▸ **Assignment**: Leaving all pictures aside, write out the records below precisely as given.

(Stored entries)
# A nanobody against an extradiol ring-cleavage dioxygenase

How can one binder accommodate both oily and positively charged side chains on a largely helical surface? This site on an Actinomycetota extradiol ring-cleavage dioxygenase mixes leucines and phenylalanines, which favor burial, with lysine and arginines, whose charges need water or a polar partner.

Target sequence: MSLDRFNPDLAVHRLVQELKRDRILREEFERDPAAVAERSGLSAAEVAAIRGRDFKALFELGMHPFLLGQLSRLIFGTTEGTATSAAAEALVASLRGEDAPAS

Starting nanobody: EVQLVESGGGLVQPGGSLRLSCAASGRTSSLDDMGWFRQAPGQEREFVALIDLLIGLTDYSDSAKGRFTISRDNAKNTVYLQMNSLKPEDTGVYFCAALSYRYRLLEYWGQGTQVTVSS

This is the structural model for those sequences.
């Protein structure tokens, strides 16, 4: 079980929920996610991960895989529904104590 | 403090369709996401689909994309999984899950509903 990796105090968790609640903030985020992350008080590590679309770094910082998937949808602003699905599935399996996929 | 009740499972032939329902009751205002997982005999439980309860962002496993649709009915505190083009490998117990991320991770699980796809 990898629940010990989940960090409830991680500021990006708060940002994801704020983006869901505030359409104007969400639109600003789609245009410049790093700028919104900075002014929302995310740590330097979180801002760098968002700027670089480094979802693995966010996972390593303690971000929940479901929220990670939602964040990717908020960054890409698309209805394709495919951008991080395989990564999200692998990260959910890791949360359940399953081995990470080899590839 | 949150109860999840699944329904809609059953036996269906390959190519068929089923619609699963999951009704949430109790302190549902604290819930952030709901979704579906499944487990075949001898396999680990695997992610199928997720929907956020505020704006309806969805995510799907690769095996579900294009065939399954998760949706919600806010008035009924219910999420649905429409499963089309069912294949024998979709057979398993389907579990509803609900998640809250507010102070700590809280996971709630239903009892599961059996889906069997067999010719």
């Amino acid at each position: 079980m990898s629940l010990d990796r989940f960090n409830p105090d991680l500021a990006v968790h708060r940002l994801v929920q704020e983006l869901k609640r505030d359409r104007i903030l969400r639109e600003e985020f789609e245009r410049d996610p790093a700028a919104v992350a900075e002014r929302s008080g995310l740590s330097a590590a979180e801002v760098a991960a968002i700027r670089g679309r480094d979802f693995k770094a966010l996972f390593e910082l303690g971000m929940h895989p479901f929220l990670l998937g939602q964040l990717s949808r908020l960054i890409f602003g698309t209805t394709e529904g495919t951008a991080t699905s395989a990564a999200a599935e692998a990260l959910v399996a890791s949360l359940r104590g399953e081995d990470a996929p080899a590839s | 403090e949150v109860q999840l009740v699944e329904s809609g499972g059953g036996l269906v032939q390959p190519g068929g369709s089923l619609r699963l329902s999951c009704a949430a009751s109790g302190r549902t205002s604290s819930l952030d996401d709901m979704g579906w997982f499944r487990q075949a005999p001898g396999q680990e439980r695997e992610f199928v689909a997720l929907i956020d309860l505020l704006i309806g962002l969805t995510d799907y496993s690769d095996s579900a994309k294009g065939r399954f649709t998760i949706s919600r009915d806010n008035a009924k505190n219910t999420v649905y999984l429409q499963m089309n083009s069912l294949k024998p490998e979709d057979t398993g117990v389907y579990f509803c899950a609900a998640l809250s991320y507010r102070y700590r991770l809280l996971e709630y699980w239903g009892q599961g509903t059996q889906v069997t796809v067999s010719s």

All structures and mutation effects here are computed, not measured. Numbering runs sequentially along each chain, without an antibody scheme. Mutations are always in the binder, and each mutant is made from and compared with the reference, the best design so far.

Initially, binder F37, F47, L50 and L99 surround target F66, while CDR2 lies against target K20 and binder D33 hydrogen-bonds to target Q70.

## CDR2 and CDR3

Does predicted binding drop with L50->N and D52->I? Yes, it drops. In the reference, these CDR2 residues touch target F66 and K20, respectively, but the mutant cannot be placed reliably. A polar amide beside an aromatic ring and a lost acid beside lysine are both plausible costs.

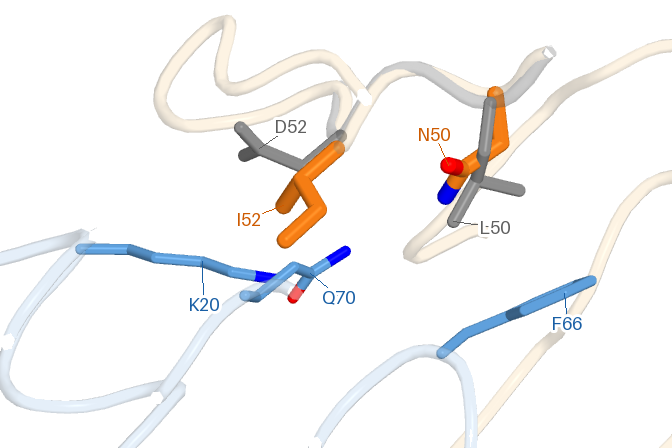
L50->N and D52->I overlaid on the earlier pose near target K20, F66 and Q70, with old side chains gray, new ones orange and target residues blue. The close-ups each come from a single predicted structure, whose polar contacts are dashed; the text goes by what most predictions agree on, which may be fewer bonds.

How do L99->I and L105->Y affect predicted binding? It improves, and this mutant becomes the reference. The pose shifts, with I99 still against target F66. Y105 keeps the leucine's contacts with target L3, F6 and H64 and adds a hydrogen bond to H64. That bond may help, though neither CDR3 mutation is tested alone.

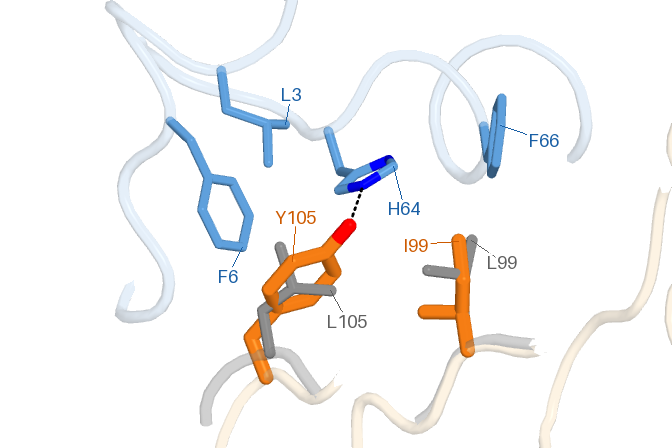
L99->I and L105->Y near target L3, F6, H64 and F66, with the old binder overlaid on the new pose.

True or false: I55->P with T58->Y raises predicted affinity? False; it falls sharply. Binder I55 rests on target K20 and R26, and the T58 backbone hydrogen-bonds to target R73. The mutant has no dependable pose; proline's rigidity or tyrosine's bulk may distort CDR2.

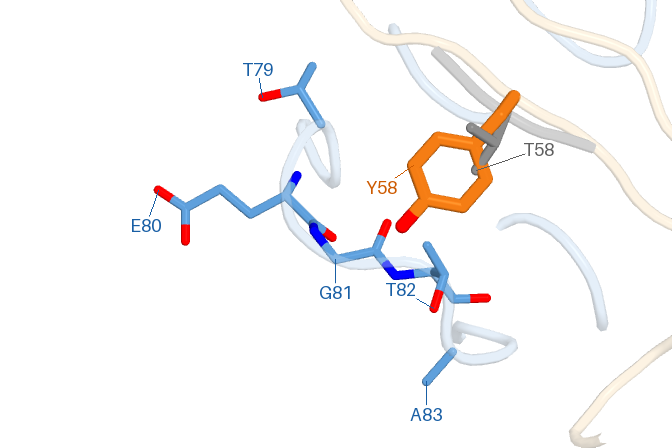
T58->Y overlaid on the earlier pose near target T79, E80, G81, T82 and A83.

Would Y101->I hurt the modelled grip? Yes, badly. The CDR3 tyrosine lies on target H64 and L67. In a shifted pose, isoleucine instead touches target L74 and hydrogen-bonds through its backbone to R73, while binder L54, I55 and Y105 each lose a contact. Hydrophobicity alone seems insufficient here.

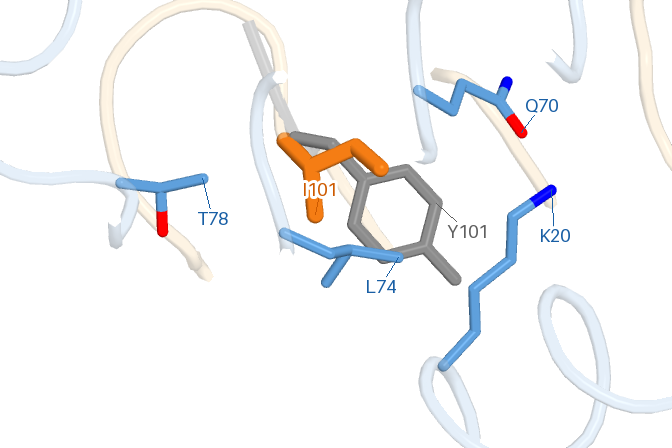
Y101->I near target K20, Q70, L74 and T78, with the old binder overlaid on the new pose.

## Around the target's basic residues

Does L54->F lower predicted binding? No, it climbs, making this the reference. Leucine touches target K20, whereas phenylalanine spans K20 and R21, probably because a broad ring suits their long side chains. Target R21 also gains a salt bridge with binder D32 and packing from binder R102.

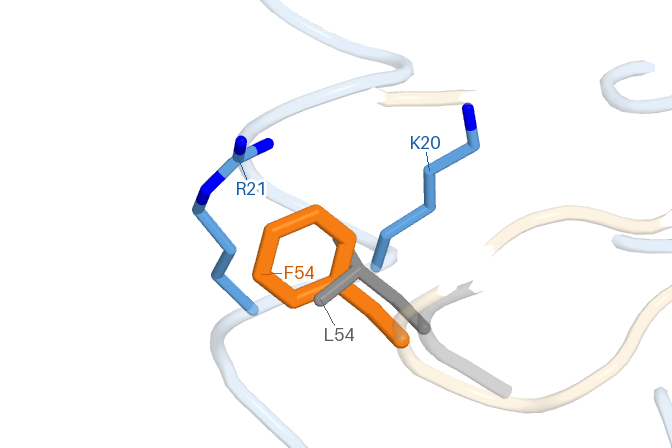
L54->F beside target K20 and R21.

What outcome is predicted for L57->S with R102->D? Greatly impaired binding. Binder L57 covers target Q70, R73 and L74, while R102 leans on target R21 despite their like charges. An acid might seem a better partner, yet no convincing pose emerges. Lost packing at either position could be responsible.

▸ **Completed task**:
# A nanobody against an extradiol ring-cleavage dioxygenase

How can one binder accommodate both oily and positively charged side chains on a largely helical surface? This site on an Actinomycetota extradiol ring-cleavage dioxygenase mixes leucines and phenylalanines, which favor burial, with lysine and arginines, whose charges need water or a polar partner.

Target sequence: MSLDRFNPDLAVHRLVQELKRDRILREEFERDPAAVAERSGLSAAEVAAIRGRDFKALFELGMHPFLLGQLSRLIFGTTEGTATSAAAEALVASLRGEDAPAS

Starting nanobody: EVQLVESGGGLVQPGGSLRLSCAASGRTSSLDDMGWFRQAPGQEREFVALIDLLIGLTDYSDSAKGRFTISRDNAKNTVYLQMNSLKPEDTGVYFCAALSYRYRLLEYWGQGTQVTVSS

This is the structural model for those sequences.
């Protein structure tokens, strides 16, 4: 079980929920996610991960895989529904104590 | 403090369709996401689909994309999984899950509903 990796105090968790609640903030985020992350008080590590679309770094910082998937949808602003699905599935399996996929 | 009740499972032939329902009751205002997982005999439980309860962002496993649709009915505190083009490998117990991320991770699980796809 990898629940010990989940960090409830991680500021990006708060940002994801704020983006869901505030359409104007969400639109600003789609245009410049790093700028919104900075002014929302995310740590330097979180801002760098968002700027670089480094979802693995966010996972390593303690971000929940479901929220990670939602964040990717908020960054890409698309209805394709495919951008991080395989990564999200692998990260959910890791949360359940399953081995990470080899590839 | 949150109860999840699944329904809609059953036996269906390959190519068929089923619609699963999951009704949430109790302190549902604290819930952030709901979704579906499944487990075949001898396999680990695997992610199928997720929907956020505020704006309806969805995510799907690769095996579900294009065939399954998760949706919600806010008035009924219910999420649905429409499963089309069912294949024998979709057979398993389907579990509803609900998640809250507010102070700590809280996971709630239903009892599961059996889906069997067999010719």
């Amino acid at each position: 079980m990898s629940l010990d990796r989940f960090n409830p105090d991680l500021a990006v968790h708060r940002l994801v929920q704020e983006l869901k609640r505030d359409r104007i903030l969400r639109e600003e985020f789609e245009r410049d996610p790093a700028a919104v992350a900075e002014r929302s008080g995310l740590s330097a590590a979180e801002v760098a991960a968002i700027r670089g679309r480094d979802f693995k770094a966010l996972f390593e910082l303690g971000m929940h895989p479901f929220l990670l998937g939602q964040l990717s949808r908020l960054i890409f602003g698309t209805t394709e529904g495919t951008a991080t699905s395989a990564a999200a599935e692998a990260l959910v399996a890791s949360l359940r104590g399953e081995d990470a996929p080899a590839s | 403090e949150v109860q999840l009740v699944e329904s809609g499972g059953g036996l269906v032939q390959p190519g068929g369709s089923l619609r699963l329902s999951c009704a949430a009751s109790g302190r549902t205002s604290s819930l952030d996401d709901m979704g579906w997982f499944r487990q075949a005999p001898g396999q680990e439980r695997e992610f199928v689909a997720l929907i956020d309860l505020l704006i309806g962002l969805t995510d799907y496993s690769d095996s579900a994309k294009g065939r399954f649709t998760i949706s919600r009915d806010n008035a009924k505190n219910t999420v649905y999984l429409q499963m089309n083009s069912l294949k024998p490998e979709d057979t398993g117990v389907y579990f509803c899950a609900a998640l809250s991320y507010r102070y700590r991770l809280l996971e709630y699980w239903g009892q599961g509903t059996q889906v069997t796809v067999s010719s």

All structures and mutation effects here are computed, not measured. Numbering runs sequentially along each chain, without an antibody scheme. Mutations are always in the binder, and each mutant is made from and compared with the reference, the best design so far.

Initially, binder F37, F47, L50 and L99 surround target F66, while CDR2 lies against target K20 and binder D33 hydrogen-bonds to target Q70.

## CDR2 and CDR3

Does predicted binding drop with L50->N and D52->I? Yes, it drops. In the reference, these CDR2 residues touch target F66 and K20, respectively, but the mutant cannot be placed reliably. A polar amide beside an aromatic ring and a lost acid beside lysine are both plausible costs.

L50->N and D52->I overlaid on the earlier pose near target K20, F66 and Q70, with old side chains gray, new ones orange and target residues blue. The close-ups each come from a single predicted structure, whose polar contacts are dashed; the text goes by what most predictions agree on, which may be fewer bonds.

How do L99->I and L105->Y affect predicted binding? It improves, and this mutant becomes the reference. The pose shifts, with I99 still against target F66. Y105 keeps the leucine's contacts with target L3, F6 and H64 and adds a hydrogen bond to H64. That bond may help, though neither CDR3 mutation is tested alone.

L99->I and L105->Y near target L3, F6, H64 and F66, with the old binder overlaid on the new pose.

True or false: I55->P with T58->Y raises predicted affinity? False; it falls sharply. Binder I55 rests on target K20 and R26, and the T58 backbone hydrogen-bonds to target R73. The mutant has no dependable pose; proline's rigidity or tyrosine's bulk may distort CDR2.

T58->Y overlaid on the earlier pose near target T79, E80, G81, T82 and A83.

Would Y101->I hurt the modelled grip? Yes, badly. The CDR3 tyrosine lies on target H64 and L67. In a shifted pose, isoleucine instead touches target L74 and hydrogen-bonds through its backbone to R73, while binder L54, I55 and Y105 each lose a contact. Hydrophobicity alone seems insufficient here.

Y101->I near target K20, Q70, L74 and T78, with the old binder overlaid on the new pose.

## Around the target's basic residues

Does L54->F lower predicted binding? No, it climbs, making this the reference. Leucine touches target K20, whereas phenylalanine spans K20 and R21, probably because a broad ring suits their long side chains. Target R21 also gains a salt bridge with binder D32 and packing from binder R102.

L54->F beside target K20 and R21.

What outcome is predicted for L57->S with R102->D? Greatly impaired binding. Binder L57 covers target Q70, R73 and L74, while R102 leans on target R21 despite their like charges. An acid might seem a better partner, yet no convincing pose emerges. Lost packing at either position could be responsible.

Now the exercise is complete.